Ces sauts s’accompagnent de pectorales ou de caudales
tapant la surface. Ce sont des habitudes communes pour
cette espèce de baleines à fanon. La plus
belle aussi ! Un corps de 40 tonnes gisant hors de l’eau
ne laisse personne indifférent. Je retiens le bruit
et la marque en surface lorsque le corps retombe. Indescriptible
! Je vous laisse imaginer lorsque j’ai vu 2 baleines à
bosses le faire en même temps, un vacarme épouvantable
!
Habitué à une eau agitée au Canada
et ailleurs, je pensais trouver une eau plus calme dans
les eaux de Samanà. Pourtant, les mois de janvier
et février ont été très venteux,
avec des pointes à plus de 30 nœuds et des vagues
de 4 mètres. Résultat : tous les passagers
malades. Il n’y a pas eu une journée ou deux calmes
les premiers mois, toujours de la vague. Uniquement 2
ou 3 sorties sur les 3 mois sans que les touristes ne
soient malades. Un enfer pour certains, et pour nous aussi
! Le mois de mars a été très bon,
peu de vent et une mer belle, un vrai régal pour
les clients et les photographes. Aussi, plus facile pour
les trouver.
La distance de la baie de Samaná
de la rive sud et nord est d’environ 25 km lorsque le
sanctuaire démarre puis s’élargit vers le
large (profondeur de la baie de 35 km environ). Elle ressemble
au fleuve du Saint-Laurent (Québec, Canada) au
niveau de Tadoussac lorsque je navigue l’été
(mais large de 40 km environ). Au Canada les baleines
sont concentré très souvent aux mêmes
endroits. La nourriture y est pour beaucoup.
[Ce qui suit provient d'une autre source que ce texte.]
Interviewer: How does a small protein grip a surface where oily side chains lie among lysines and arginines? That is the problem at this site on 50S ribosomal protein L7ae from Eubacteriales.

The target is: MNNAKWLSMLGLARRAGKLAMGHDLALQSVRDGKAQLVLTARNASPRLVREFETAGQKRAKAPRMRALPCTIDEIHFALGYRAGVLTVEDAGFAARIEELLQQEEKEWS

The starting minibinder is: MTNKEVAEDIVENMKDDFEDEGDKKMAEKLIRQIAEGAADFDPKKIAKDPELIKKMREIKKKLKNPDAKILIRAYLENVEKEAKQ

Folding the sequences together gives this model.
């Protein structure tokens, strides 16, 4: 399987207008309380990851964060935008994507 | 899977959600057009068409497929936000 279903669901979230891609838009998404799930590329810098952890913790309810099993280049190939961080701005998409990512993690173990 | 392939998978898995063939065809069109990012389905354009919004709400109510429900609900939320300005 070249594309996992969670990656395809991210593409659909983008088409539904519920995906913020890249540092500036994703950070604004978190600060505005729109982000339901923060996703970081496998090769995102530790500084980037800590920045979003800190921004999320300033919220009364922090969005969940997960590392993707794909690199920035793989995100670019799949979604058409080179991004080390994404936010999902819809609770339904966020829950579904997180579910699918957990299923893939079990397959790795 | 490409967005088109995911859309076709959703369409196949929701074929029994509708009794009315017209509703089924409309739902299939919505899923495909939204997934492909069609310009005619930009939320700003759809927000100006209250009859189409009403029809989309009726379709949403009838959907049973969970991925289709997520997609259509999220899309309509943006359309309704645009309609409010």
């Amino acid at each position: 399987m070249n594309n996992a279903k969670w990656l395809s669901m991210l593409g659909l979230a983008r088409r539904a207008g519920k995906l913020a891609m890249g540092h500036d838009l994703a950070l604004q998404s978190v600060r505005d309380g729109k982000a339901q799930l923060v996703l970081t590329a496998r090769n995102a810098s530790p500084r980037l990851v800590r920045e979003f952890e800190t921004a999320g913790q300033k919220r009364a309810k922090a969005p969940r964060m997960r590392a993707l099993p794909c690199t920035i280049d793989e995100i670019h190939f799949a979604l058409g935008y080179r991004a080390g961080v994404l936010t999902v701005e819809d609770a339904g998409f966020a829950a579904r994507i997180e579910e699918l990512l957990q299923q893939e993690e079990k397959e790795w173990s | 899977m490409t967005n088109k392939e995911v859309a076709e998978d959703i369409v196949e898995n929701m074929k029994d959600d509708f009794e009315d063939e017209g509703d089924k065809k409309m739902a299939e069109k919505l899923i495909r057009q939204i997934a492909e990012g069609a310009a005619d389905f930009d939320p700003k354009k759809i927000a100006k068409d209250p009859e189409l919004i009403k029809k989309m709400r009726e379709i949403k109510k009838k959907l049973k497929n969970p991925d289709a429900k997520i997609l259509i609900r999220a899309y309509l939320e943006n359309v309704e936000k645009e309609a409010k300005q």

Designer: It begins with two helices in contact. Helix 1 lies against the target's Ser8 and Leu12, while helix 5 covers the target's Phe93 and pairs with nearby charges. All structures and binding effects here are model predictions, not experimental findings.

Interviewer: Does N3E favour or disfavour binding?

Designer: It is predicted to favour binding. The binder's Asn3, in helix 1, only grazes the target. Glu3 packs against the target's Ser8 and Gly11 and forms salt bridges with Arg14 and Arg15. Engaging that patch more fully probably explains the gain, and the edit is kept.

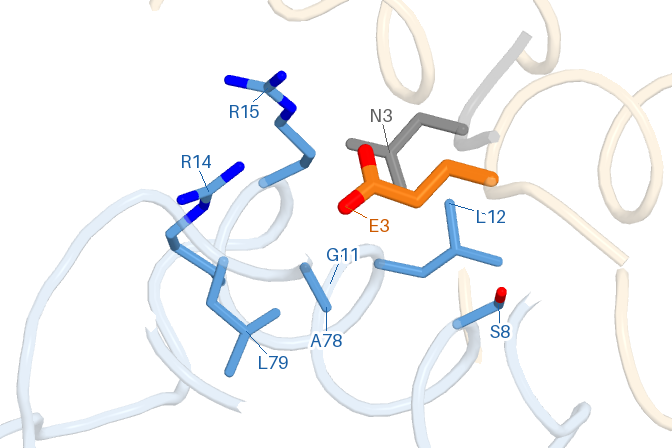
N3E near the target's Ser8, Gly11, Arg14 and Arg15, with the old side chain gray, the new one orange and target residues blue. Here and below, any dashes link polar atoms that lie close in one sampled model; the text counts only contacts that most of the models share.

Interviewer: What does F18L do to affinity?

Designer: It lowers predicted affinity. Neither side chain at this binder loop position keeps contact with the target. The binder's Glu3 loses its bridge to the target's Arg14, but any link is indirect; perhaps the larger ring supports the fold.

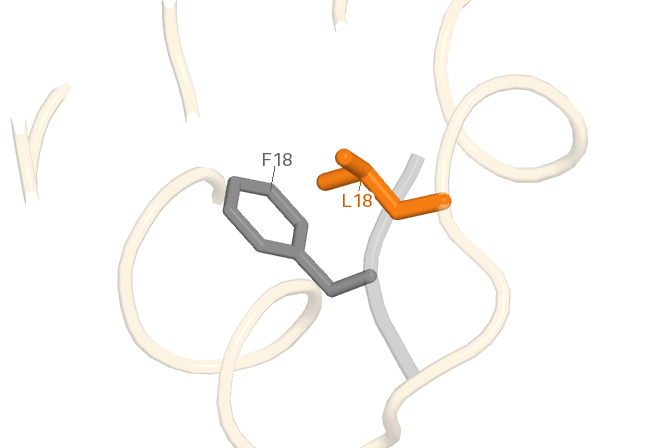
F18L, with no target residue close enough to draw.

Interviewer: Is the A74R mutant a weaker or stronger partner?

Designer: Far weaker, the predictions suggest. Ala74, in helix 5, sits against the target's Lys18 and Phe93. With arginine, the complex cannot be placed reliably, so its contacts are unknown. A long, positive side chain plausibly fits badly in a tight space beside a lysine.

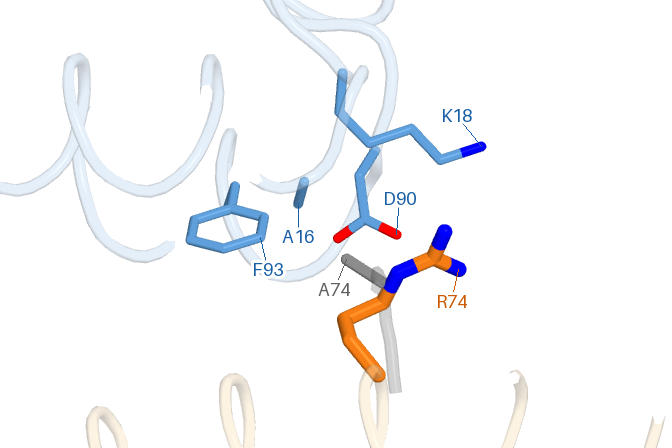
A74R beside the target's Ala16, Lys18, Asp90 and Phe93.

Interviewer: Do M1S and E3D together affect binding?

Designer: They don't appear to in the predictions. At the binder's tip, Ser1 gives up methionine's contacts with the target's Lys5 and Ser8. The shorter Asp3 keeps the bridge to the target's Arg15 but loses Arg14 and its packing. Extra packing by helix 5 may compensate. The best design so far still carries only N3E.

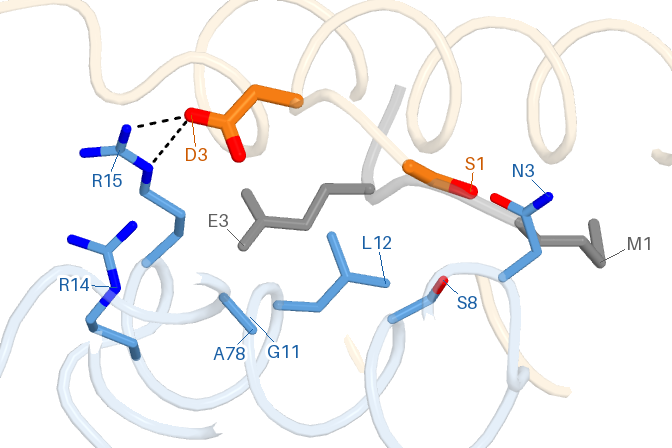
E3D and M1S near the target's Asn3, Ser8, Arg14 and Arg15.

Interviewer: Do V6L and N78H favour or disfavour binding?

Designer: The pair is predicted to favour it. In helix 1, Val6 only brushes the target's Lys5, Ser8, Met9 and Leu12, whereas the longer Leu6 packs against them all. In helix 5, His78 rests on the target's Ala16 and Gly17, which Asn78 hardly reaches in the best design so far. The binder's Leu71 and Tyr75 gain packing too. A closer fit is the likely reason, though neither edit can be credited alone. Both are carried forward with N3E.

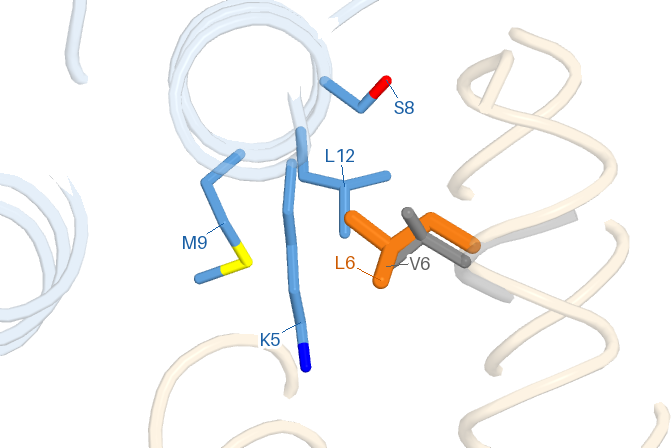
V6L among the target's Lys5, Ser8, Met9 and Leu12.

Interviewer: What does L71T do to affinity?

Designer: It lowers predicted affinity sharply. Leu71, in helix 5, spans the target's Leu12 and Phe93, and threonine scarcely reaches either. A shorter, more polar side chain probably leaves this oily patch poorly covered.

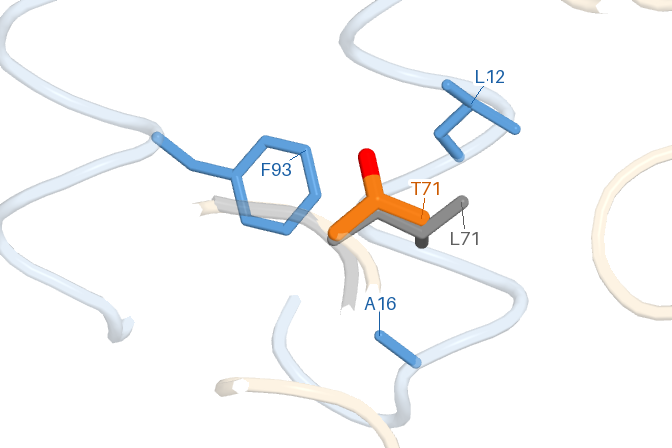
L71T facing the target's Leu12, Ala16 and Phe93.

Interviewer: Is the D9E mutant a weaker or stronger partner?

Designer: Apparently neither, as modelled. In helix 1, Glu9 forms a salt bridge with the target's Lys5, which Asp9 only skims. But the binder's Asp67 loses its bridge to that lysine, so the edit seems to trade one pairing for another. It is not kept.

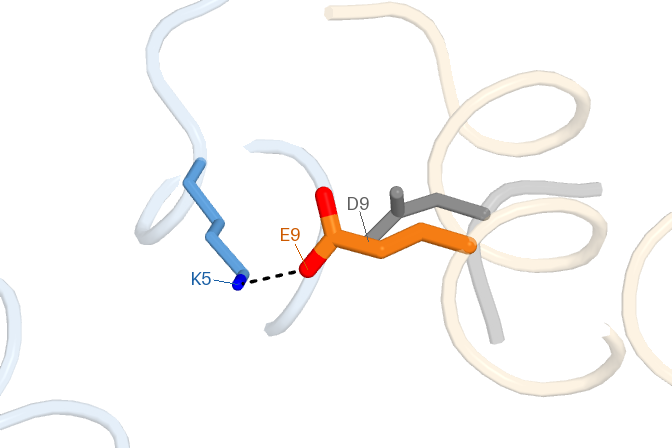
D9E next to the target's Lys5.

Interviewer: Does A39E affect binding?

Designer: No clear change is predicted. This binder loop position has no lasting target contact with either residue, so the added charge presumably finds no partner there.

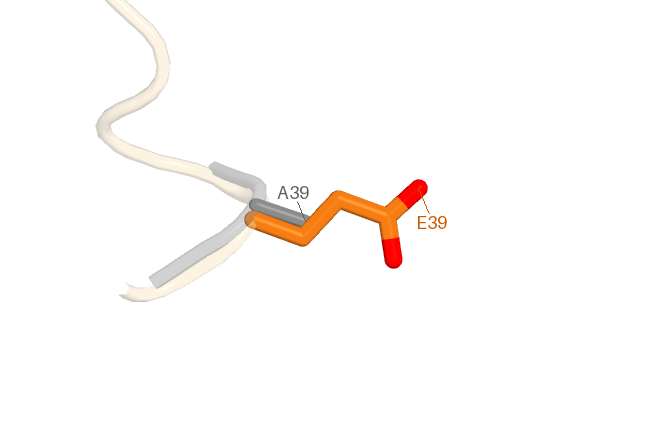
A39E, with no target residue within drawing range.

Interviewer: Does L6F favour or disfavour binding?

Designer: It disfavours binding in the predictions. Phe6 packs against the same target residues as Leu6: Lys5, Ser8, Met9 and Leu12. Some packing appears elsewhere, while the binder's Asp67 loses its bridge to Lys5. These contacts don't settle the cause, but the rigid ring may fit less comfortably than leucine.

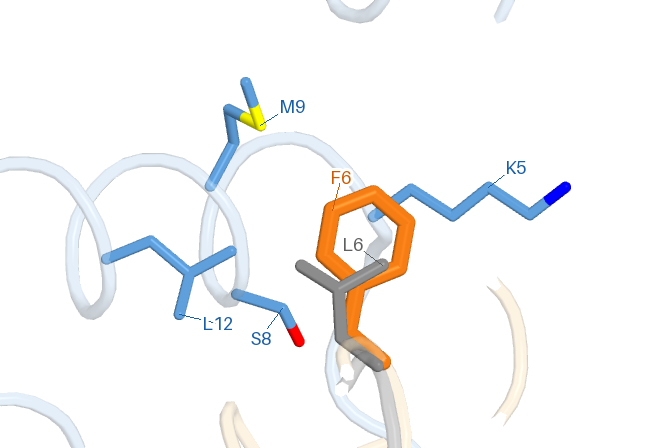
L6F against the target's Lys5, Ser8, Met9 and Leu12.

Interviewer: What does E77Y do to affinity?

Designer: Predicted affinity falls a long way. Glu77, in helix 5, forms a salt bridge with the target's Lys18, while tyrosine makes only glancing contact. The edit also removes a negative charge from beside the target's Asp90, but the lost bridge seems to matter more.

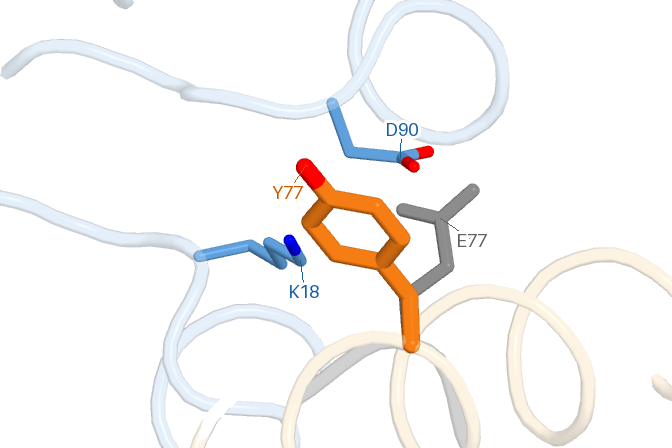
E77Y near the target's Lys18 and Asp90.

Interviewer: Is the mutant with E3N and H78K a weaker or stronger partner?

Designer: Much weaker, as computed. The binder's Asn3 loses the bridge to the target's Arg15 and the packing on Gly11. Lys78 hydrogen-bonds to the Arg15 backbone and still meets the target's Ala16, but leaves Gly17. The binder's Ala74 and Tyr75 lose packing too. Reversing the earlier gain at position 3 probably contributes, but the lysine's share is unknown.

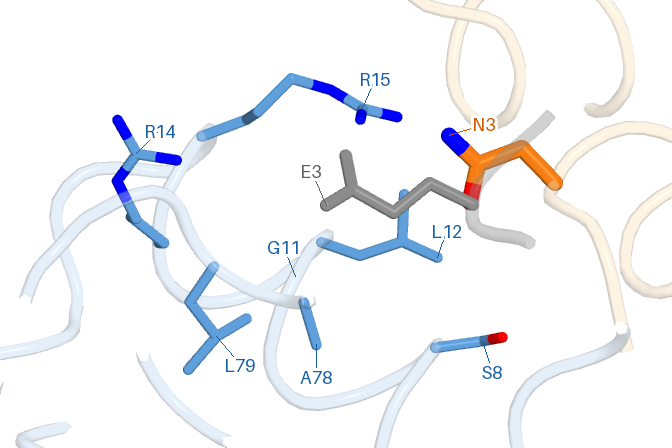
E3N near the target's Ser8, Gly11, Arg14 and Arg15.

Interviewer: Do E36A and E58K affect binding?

Ici, les
baleines peuvent être partout et l’on est obligé
de naviguer de longues distances pour les trouver. Quelques
fois, on a pu observer une mère et son petit rapidement,
mais ce fut rare. Pour cela, nos croisières varient
entre 3 et 4 heures.Deux croisières dans la journée
pendant 3 semaines nous épuisait.
Lorsque je regarde la taille des femelles, celles-ci sont
plus grosses que les mâles, et leur corps est nettement
plus large qu’au Canada. La différence est très
nette. Cela explique leur longue migration de Samaná
vers le nord, l’énergie dépensé les
rends faibles et maigres.
J’ai un très bon souvenir de mon expérience
comme traducteur sur le bateau de Kim Beddall et un honneur
pour moi d’avoir travaillé pour elle. Elle est
sans doute la meilleure concernant l’étude de ces
animaux marins en Atlantique Nord et la première
en République Dominicaine (depuis 1985). Elle m’avait
prêté son appareil photo donc j’ai pu aider
son équipe et les autres scientifiques pour l’identification.
J’ai eu la chance de pouvoir
travailler tout en étant interprète et photographe.
Julien Marchal - Samaná
- République Dominicaine - mars 2011.